You can use the standard substitution \begin{align} u=\tan{\frac{x}{2}} \end{align} Then \begin{align} \sin{x}=\frac{2u}{1+u^2}\\ \cos{x}=\frac{1-u^2}{1+u^2}\\ dx=\frac{2}{1+u^2}du\\ \end{align} You will end up with a rational function as an integrand. Use partial fractions to integrate then.

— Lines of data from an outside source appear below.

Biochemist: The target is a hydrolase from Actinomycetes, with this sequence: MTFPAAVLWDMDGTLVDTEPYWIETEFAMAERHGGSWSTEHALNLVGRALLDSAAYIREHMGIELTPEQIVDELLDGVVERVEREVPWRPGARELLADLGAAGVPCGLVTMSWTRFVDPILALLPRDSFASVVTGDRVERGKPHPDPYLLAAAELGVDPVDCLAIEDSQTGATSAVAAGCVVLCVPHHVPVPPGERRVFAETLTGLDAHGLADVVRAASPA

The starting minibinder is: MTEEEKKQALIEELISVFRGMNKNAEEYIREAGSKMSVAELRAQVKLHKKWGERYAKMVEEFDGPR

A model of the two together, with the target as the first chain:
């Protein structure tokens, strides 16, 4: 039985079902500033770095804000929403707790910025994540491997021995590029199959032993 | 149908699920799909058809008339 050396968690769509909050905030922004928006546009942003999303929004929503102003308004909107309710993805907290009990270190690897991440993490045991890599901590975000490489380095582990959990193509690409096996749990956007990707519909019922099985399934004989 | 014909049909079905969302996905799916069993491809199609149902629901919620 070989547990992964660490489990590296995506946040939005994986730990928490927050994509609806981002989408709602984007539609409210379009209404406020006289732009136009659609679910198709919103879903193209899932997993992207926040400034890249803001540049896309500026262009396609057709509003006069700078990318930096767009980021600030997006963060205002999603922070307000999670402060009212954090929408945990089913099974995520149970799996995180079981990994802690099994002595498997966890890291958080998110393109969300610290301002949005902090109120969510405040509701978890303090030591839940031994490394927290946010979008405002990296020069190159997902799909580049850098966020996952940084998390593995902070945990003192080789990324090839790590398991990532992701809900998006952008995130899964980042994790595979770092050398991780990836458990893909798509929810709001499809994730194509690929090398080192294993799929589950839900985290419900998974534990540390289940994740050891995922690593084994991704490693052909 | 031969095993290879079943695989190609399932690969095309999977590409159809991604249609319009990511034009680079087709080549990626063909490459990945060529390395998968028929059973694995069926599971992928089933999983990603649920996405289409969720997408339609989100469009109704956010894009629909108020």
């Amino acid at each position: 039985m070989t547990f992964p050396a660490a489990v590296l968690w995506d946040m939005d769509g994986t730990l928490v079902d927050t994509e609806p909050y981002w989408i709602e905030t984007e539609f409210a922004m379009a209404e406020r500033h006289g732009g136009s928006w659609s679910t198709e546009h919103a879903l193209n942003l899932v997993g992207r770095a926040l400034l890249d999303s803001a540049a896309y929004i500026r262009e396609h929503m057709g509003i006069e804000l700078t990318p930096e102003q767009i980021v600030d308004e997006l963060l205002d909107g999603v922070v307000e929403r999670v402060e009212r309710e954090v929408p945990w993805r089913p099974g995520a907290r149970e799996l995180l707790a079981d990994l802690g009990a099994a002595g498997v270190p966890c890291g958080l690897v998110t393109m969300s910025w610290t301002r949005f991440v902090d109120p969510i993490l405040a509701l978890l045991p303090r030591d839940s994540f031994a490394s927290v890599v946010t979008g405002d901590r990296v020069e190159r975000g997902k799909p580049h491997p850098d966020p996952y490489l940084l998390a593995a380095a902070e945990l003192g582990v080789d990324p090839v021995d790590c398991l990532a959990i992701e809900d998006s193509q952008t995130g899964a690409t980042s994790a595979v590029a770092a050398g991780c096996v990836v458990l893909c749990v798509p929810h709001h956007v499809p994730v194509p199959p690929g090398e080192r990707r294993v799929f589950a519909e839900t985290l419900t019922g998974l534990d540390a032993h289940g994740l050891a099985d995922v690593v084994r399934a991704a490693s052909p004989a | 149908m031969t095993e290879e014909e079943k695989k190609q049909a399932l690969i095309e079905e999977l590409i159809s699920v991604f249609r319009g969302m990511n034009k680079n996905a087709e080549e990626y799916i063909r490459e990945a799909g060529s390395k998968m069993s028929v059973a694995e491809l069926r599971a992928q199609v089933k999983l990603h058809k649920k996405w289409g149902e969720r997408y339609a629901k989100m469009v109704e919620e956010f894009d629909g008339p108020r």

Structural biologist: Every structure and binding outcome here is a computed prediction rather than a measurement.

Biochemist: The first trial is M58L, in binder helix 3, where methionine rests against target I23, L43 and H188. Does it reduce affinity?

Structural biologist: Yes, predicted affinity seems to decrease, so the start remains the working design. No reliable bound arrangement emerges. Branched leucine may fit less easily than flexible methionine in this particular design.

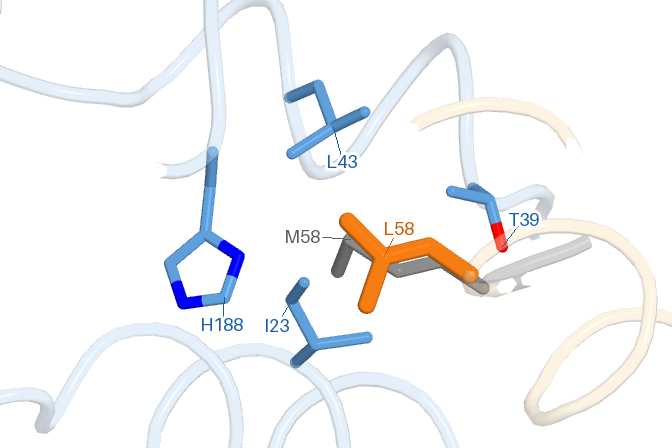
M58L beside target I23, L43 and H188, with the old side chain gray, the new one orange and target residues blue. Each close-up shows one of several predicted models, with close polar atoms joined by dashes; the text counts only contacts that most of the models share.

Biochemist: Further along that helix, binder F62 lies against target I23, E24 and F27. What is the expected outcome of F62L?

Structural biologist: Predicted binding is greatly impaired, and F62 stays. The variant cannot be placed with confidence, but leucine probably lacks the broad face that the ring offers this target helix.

Edit: The evalaution of this integral isn't too tedious after all. Turns out that the $u^2$ terms cancel so we are left with a linear denominator. \begin{align} \int\frac{dx}{1+\sin x+\cos x} &=2\int\frac{du}{1+u^2+2u+1-u^2}\\ &=\log(1+u)+c\\ &=\log\left(1+\tan{\frac{x}{2}}\right)+c\\ \end{align}

Answer 2

$$1+\cos x=2\cos^2\frac x2$$

$$1+\cos x+\sin x=2\cos^2\frac x2+2\sin\frac x2\cos\frac x2=2\cos\frac x2\left(\sin\frac x2+\cos\frac x2\right)$$

$$=\sqrt2\cos\frac x2\cos\left(\frac\pi4-\frac x2\right)$$

For numerator, $$\cos\frac\pi4=\cos\left[\frac x2-\left(\frac\pi4-\frac x2\right)\right]$$

Answer 3

Hint :

Rewrite the integrand as \begin{align} \frac{1}{1+\color{blue}{\sin x}+\color{red}{\cos x}}&=\frac{1}{\sin^2\frac x2+\cos^2\frac x2+\color{blue}{2\sin\frac x2\cos\frac x2}+\color{red}{\cos^2\frac x2-\sin^2\frac x2}}\\ &=\frac{1}{2\cos\frac x2\left(\sin\frac x2+\cos\frac x2\right)}\\ &=\frac{\sin\frac x2}{2\cos\frac x2}+\frac{\cos\frac x2-\sin\frac x2}{2\left(\sin\frac x2+\cos\frac x2\right)}. \end{align} Then use $$ \int\frac{f'(x)}{f(x)}\ dx=\ln\left|f(x)\right|+C. $$ I think this way will obtain a shorter way than a standard Weierstrass substitution.

Answer 4

Another way :

\begin{align} \int\frac{1}{1+\color{blue}{\sin x}+\color{red}{\cos x}}\ dx&=\int\frac{1}{\sin^2\frac x2+\cos^2\frac x2+\color{blue}{2\sin\frac x2\cos\frac x2}+\color{red}{\cos^2\frac x2-\sin^2\frac x2}}\ dx\\ &=\int\frac{1}{2\cos\frac x2\left(\sin\frac x2+\cos\frac x2\right)}\ dx\\ &=\int\frac{1}{2\cos^2\frac x2\left(\tan\frac x2+1\right)}\ dx\\ &=\int\frac{\frac12\sec^2\frac x2}{1+\tan\frac x2}\ dx\\ &=\int\frac{d\left(\tan\frac x2\right)}{1+\tan\frac x2}\\ &=\ln\left|1+\tan\frac x2\right|+C, \end{align} then use trigonometric identity: $\displaystyle\color{blue}{\tan\frac x2=\frac{\sin\frac x2}{\cos\frac x2}}$ and will, of course, obtain the desired answer.